__Instructions for the task__: Would you output the entries below only from the line containing "## Heavy S55K and R57N" through the line containing "Heavy S55K with", exactly as they stand and with both ends included?

********

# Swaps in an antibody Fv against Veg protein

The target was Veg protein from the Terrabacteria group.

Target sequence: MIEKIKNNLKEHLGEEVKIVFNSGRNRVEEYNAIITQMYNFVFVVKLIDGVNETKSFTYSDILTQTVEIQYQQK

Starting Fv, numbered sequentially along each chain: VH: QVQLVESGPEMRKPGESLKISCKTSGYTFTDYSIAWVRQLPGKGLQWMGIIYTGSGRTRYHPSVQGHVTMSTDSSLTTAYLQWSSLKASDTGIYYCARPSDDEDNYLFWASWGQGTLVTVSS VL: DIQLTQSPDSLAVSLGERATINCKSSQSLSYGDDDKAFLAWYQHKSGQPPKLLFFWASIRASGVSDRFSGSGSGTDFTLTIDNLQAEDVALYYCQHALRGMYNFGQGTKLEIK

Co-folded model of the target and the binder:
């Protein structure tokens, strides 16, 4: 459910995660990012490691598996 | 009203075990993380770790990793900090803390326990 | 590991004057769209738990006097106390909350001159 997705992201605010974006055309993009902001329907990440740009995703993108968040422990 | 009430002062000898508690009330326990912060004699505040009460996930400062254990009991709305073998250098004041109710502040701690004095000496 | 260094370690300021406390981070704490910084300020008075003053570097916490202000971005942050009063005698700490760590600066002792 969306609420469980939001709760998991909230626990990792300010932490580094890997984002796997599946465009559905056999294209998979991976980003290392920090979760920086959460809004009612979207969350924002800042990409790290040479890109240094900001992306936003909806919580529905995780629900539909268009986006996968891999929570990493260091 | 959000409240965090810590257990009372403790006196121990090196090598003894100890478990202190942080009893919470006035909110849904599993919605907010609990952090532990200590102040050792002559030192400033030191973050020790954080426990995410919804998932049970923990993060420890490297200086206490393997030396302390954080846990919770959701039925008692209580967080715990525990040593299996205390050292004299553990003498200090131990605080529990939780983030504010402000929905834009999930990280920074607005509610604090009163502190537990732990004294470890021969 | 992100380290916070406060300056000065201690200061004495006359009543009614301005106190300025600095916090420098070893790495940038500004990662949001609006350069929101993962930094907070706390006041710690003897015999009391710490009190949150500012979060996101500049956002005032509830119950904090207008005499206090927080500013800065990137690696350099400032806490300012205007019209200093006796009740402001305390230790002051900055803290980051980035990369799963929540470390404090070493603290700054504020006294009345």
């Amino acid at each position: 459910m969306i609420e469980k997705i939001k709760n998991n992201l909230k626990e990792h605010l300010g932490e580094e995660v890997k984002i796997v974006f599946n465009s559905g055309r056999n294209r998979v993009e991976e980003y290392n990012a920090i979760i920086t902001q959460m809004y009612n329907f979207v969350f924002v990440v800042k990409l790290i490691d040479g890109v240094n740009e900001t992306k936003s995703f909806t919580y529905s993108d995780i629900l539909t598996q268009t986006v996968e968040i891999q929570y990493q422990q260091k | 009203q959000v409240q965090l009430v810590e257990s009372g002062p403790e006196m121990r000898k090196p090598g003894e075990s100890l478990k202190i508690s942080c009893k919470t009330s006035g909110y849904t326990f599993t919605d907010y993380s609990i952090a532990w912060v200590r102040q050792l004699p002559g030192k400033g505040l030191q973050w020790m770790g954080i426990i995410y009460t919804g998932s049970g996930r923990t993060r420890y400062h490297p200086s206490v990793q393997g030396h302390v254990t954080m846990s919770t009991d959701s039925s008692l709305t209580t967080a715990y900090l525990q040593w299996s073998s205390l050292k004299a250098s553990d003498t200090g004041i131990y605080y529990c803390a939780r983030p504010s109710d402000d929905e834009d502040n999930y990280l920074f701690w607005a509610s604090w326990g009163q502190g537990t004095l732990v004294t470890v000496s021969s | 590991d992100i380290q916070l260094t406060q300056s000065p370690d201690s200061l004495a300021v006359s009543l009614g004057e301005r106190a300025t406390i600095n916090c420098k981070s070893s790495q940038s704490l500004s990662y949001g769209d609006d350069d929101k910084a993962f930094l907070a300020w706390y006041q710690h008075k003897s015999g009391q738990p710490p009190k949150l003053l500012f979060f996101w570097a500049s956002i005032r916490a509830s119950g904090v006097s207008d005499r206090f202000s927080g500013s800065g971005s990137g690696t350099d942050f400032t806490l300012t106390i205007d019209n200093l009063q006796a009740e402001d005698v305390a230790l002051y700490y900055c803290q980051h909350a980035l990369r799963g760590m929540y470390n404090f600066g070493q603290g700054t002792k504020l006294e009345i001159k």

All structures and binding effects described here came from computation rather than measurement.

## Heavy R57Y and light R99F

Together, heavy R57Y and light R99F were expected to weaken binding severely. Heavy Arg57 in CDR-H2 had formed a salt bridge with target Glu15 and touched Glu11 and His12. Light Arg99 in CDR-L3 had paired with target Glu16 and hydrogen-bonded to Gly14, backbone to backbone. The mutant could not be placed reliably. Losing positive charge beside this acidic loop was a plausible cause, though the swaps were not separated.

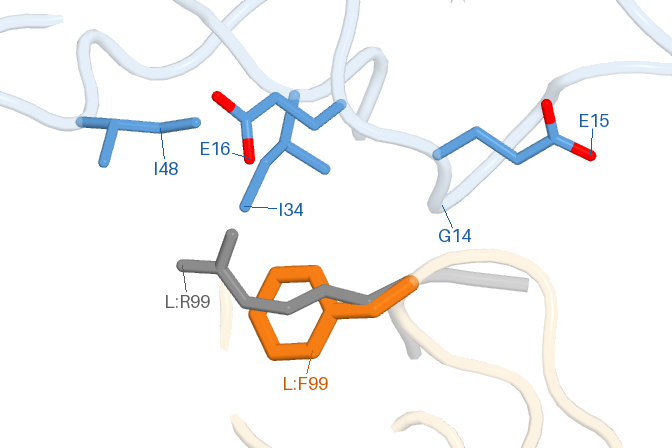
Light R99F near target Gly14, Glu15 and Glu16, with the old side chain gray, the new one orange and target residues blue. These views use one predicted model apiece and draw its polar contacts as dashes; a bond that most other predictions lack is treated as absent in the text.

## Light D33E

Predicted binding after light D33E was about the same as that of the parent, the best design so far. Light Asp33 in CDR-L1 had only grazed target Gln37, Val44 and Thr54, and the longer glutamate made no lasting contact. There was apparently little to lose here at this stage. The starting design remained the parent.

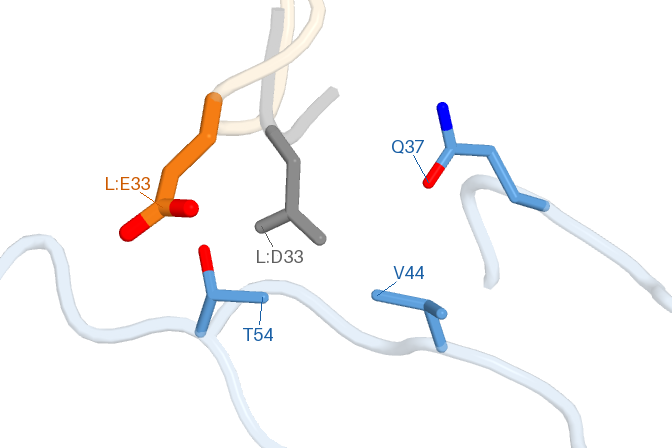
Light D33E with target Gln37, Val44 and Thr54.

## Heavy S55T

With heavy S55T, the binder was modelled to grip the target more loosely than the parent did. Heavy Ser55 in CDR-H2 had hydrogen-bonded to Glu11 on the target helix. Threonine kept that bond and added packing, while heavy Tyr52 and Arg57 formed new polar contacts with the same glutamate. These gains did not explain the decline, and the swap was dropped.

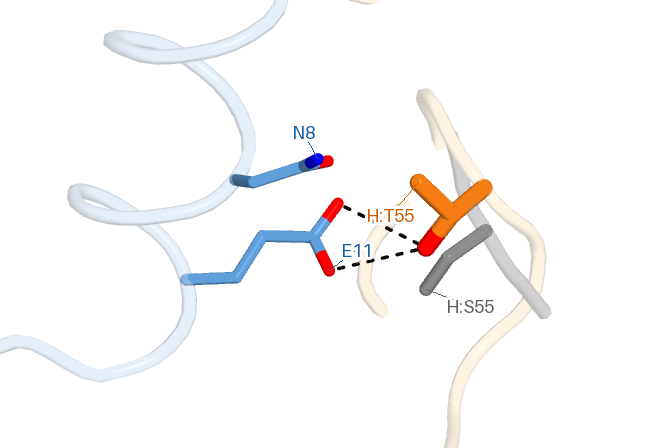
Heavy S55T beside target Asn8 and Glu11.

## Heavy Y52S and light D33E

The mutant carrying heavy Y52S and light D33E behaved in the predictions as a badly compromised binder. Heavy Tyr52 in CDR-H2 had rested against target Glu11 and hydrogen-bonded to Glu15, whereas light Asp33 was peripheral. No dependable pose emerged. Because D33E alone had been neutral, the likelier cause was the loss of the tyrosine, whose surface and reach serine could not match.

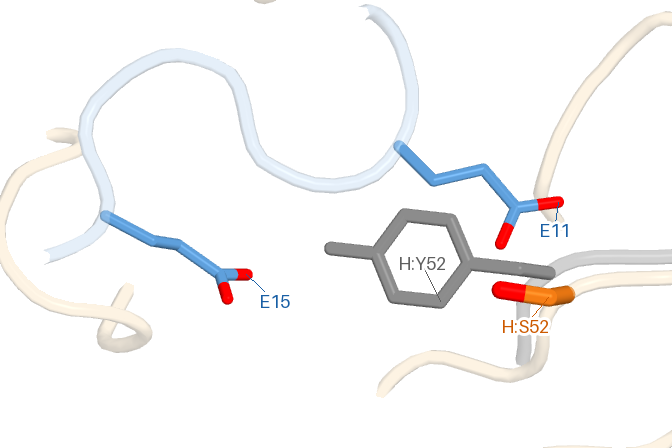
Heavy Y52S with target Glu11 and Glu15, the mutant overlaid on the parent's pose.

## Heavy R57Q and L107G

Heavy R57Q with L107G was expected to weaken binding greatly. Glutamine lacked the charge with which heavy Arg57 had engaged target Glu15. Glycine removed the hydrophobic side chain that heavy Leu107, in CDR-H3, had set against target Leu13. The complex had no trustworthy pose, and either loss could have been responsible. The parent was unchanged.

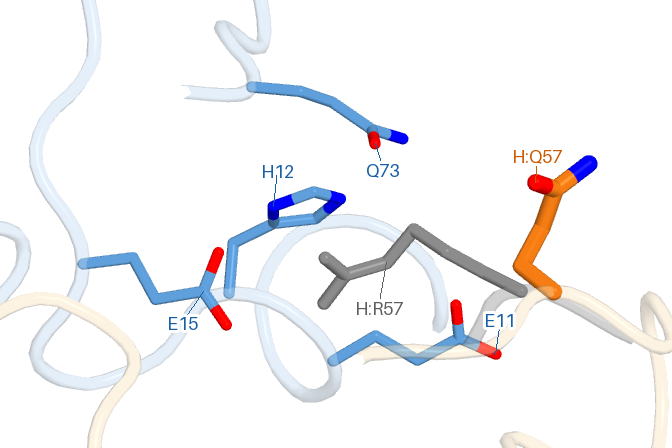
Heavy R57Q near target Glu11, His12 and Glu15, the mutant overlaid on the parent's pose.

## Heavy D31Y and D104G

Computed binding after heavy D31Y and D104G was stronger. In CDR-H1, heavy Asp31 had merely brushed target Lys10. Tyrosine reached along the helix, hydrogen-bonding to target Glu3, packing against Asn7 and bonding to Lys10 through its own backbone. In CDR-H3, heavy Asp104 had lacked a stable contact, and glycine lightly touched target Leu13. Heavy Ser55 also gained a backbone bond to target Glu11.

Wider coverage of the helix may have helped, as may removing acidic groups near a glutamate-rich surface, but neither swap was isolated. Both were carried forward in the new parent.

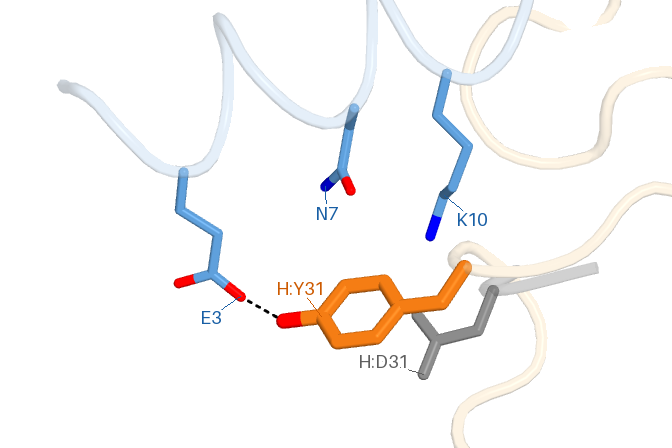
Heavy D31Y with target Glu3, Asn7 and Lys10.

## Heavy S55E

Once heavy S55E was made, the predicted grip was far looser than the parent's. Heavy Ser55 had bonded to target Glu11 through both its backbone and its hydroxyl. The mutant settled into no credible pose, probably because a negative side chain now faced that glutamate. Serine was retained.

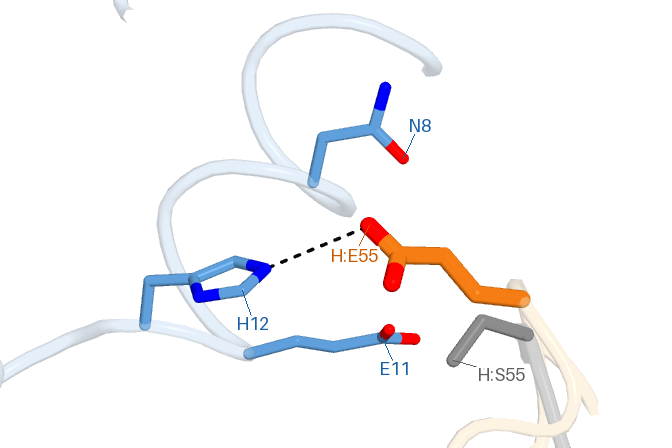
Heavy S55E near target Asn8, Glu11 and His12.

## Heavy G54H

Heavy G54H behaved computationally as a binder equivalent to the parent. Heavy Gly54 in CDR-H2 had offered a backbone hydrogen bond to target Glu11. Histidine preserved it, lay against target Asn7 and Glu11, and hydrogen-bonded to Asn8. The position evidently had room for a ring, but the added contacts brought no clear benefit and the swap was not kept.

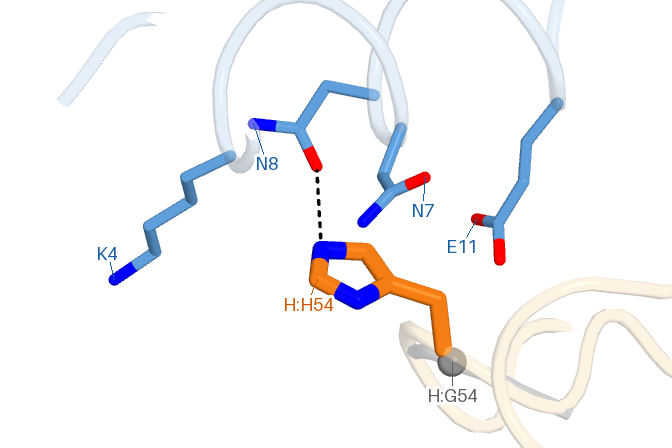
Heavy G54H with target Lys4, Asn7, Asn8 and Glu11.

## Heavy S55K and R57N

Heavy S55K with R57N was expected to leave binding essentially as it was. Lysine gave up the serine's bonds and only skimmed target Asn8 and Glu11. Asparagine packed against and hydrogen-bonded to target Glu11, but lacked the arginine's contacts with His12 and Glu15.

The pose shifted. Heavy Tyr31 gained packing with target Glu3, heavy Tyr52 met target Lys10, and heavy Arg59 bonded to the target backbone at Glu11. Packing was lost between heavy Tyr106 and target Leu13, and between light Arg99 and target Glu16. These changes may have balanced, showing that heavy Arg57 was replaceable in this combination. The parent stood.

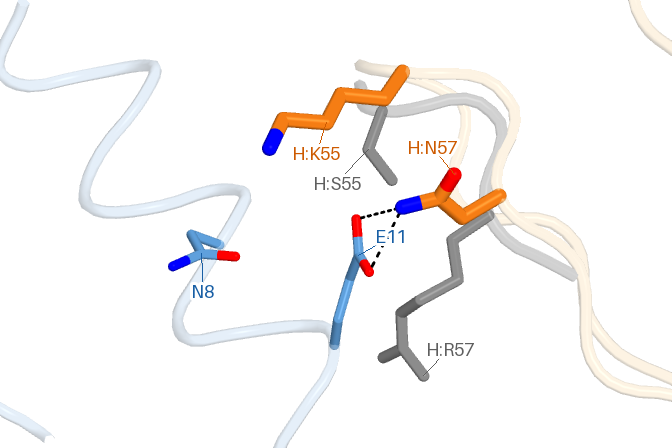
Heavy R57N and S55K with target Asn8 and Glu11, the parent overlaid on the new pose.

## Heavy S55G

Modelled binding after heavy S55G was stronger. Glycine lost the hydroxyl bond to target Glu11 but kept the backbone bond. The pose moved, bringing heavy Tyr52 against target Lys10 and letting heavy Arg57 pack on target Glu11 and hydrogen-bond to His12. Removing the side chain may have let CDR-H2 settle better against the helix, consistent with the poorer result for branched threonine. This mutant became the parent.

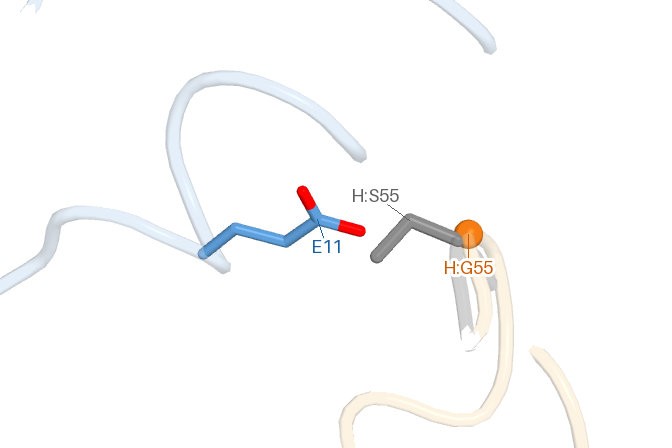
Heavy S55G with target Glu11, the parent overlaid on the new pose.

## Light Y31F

********

__Your solution__:
## Heavy S55K and R57N

Heavy S55K with R57N was expected to leave binding essentially as it was. Lysine gave up the serine's bonds and only skimmed target Asn8 and Glu11. Asparagine packed against and hydrogen-bonded to target Glu11, but lacked the arginine's contacts with His12 and Glu15.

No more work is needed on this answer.